Print the lines that run from the line with "All structures and" to the line with "The first step, E66Q, is", keeping both end lines, exactly as they appear in the entries below, and nothing else.

[Dataset entries]
⁂

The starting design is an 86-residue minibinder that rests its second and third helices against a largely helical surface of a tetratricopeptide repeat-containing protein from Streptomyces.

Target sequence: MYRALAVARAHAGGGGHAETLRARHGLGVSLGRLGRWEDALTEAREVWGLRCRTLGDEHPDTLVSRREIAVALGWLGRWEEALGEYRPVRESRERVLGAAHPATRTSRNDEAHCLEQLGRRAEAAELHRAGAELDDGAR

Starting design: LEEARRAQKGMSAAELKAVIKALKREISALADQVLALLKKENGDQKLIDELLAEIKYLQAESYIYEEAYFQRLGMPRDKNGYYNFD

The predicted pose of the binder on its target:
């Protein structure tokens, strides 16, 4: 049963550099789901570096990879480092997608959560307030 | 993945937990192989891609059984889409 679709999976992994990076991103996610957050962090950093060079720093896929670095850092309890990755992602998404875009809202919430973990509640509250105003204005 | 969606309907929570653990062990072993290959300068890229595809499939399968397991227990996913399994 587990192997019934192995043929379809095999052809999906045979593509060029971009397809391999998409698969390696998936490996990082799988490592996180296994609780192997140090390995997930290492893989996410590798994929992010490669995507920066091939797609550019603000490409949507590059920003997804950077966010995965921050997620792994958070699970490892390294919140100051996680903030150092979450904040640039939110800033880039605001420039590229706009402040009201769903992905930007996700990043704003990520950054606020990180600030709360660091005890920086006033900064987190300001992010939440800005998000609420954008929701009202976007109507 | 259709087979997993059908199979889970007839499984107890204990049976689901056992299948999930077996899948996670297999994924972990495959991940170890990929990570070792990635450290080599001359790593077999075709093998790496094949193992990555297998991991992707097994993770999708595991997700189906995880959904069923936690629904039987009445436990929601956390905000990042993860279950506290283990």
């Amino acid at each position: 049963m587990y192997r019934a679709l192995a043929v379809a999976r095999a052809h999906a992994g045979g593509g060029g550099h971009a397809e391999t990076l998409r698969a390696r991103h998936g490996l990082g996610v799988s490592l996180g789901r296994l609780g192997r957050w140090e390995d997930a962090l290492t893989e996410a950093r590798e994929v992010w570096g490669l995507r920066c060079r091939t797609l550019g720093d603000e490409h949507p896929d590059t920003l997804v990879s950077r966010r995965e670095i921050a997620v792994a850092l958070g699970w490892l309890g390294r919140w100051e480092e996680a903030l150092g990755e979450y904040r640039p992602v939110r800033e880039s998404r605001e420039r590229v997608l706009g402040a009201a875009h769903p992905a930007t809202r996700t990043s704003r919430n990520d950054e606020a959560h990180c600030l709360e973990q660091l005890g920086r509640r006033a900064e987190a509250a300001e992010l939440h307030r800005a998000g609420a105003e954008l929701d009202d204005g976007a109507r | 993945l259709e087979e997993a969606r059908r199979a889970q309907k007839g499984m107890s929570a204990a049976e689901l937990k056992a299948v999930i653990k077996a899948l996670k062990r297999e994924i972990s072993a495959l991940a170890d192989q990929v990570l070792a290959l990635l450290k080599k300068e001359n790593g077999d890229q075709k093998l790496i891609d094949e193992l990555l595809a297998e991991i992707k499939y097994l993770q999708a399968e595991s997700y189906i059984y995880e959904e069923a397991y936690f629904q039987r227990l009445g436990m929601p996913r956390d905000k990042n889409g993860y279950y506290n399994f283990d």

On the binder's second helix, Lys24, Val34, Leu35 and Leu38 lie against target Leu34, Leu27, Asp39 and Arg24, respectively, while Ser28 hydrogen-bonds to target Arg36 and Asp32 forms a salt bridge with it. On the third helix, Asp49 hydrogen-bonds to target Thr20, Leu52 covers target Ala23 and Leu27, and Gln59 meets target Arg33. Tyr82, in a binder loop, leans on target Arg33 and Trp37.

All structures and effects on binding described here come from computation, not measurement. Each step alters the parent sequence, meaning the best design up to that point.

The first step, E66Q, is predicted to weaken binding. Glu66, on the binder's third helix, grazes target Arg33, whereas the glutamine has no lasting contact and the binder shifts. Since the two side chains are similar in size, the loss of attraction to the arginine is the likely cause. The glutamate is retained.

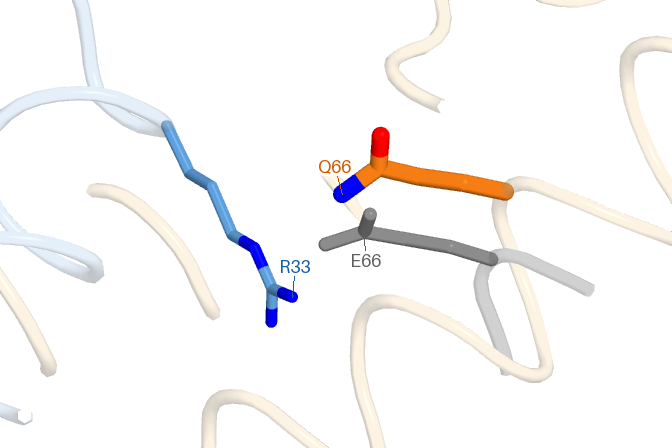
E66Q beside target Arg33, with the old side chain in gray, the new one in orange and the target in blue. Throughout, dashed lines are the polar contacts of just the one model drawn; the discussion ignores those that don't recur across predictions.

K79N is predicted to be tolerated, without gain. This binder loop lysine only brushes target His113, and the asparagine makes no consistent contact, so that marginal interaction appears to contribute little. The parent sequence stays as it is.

⁂

§ RESULT OF THE TASK:
All structures and effects on binding described here come from computation, not measurement. Each step alters the parent sequence, meaning the best design up to that point.

The first step, E66Q, is predicted to weaken binding. Glu66, on the binder's third helix, grazes target Arg33, whereas the glutamine has no lasting contact and the binder shifts. Since the two side chains are similar in size, the loss of attraction to the arginine is the likely cause. The glutamate is retained.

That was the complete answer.